**EXERCISE INSTRUCTIONS**
All lines of the records below that contain the word "QVQLVESGGGLVRTGGSLRLSCAASGSSLKLYRFKWYRQAPGLQREWIATISVLGDTYYASSVEGRFTGSRENEETVYLYLNNLEPEDTAVYYCEVRPLGGPPSYWGQGTQVTVSS" must be listed.

INFORMATION PROVIDED section start

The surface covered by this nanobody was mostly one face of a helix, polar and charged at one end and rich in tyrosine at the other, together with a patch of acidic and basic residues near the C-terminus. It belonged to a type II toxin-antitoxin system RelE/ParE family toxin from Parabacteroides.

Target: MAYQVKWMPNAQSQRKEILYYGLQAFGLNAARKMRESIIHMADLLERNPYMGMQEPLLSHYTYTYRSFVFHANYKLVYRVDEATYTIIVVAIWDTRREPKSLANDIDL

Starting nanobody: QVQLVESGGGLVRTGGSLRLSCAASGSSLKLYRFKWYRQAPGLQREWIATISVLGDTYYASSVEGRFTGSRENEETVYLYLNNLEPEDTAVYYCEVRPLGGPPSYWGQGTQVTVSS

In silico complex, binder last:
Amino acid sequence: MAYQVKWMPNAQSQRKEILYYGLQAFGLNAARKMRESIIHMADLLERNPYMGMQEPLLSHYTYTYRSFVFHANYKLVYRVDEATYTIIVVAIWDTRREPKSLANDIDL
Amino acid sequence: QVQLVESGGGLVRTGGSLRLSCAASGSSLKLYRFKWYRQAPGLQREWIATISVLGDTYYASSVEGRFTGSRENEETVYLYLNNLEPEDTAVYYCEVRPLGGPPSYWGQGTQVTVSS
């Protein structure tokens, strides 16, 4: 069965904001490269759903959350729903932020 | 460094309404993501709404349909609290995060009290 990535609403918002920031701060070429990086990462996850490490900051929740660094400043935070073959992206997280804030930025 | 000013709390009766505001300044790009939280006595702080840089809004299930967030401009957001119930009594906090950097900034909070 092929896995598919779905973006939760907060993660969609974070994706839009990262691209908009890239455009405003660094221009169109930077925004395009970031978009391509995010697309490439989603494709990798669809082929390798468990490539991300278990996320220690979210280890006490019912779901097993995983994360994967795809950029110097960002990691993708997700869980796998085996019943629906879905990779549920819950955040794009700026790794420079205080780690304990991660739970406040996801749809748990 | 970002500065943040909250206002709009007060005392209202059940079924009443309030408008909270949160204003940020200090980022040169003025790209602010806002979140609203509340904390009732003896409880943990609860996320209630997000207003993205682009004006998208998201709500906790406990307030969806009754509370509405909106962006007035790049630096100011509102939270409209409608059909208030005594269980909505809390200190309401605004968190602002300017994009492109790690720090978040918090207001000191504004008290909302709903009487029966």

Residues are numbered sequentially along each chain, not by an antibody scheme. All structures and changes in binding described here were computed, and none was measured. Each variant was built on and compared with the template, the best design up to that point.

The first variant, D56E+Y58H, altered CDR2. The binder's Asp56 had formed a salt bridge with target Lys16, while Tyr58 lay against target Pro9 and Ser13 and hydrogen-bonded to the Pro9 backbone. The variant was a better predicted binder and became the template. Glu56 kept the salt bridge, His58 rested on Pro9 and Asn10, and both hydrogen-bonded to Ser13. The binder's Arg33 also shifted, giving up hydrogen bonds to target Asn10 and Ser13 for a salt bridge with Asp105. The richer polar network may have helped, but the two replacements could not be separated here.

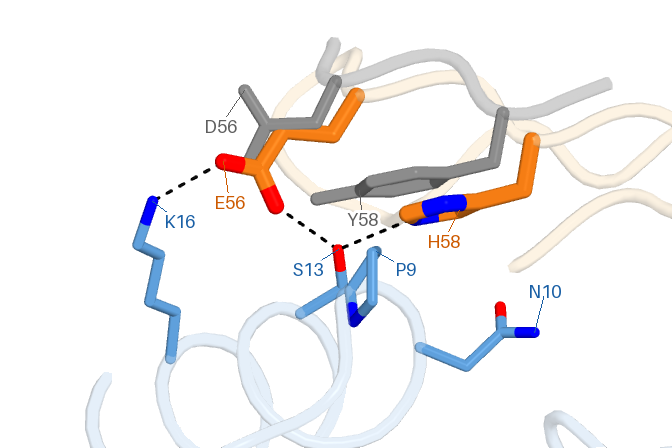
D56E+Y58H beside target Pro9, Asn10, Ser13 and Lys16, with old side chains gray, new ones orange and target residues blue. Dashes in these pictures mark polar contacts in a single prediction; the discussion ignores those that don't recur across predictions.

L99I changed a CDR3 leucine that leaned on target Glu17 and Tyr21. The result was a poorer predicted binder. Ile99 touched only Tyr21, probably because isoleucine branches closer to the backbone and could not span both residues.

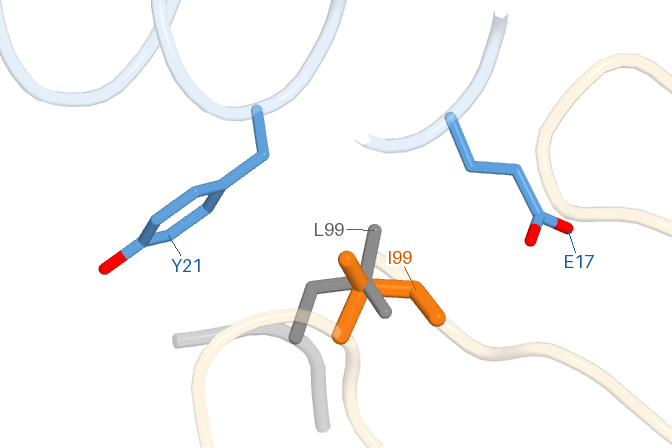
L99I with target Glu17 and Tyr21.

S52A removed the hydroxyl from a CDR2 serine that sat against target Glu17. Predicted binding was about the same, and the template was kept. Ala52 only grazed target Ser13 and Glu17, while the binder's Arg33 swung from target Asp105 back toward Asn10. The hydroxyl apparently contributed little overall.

INFORMATION PROVIDED section end

**EXERCISE ANSWER**
Starting nanobody: QVQLVESGGGLVRTGGSLRLSCAASGSSLKLYRFKWYRQAPGLQREWIATISVLGDTYYASSVEGRFTGSRENEETVYLYLNNLEPEDTAVYYCEVRPLGGPPSYWGQGTQVTVSS
Amino acid sequence: QVQLVESGGGLVRTGGSLRLSCAASGSSLKLYRFKWYRQAPGLQREWIATISVLGDTYYASSVEGRFTGSRENEETVYLYLNNLEPEDTAVYYCEVRPLGGPPSYWGQGTQVTVSS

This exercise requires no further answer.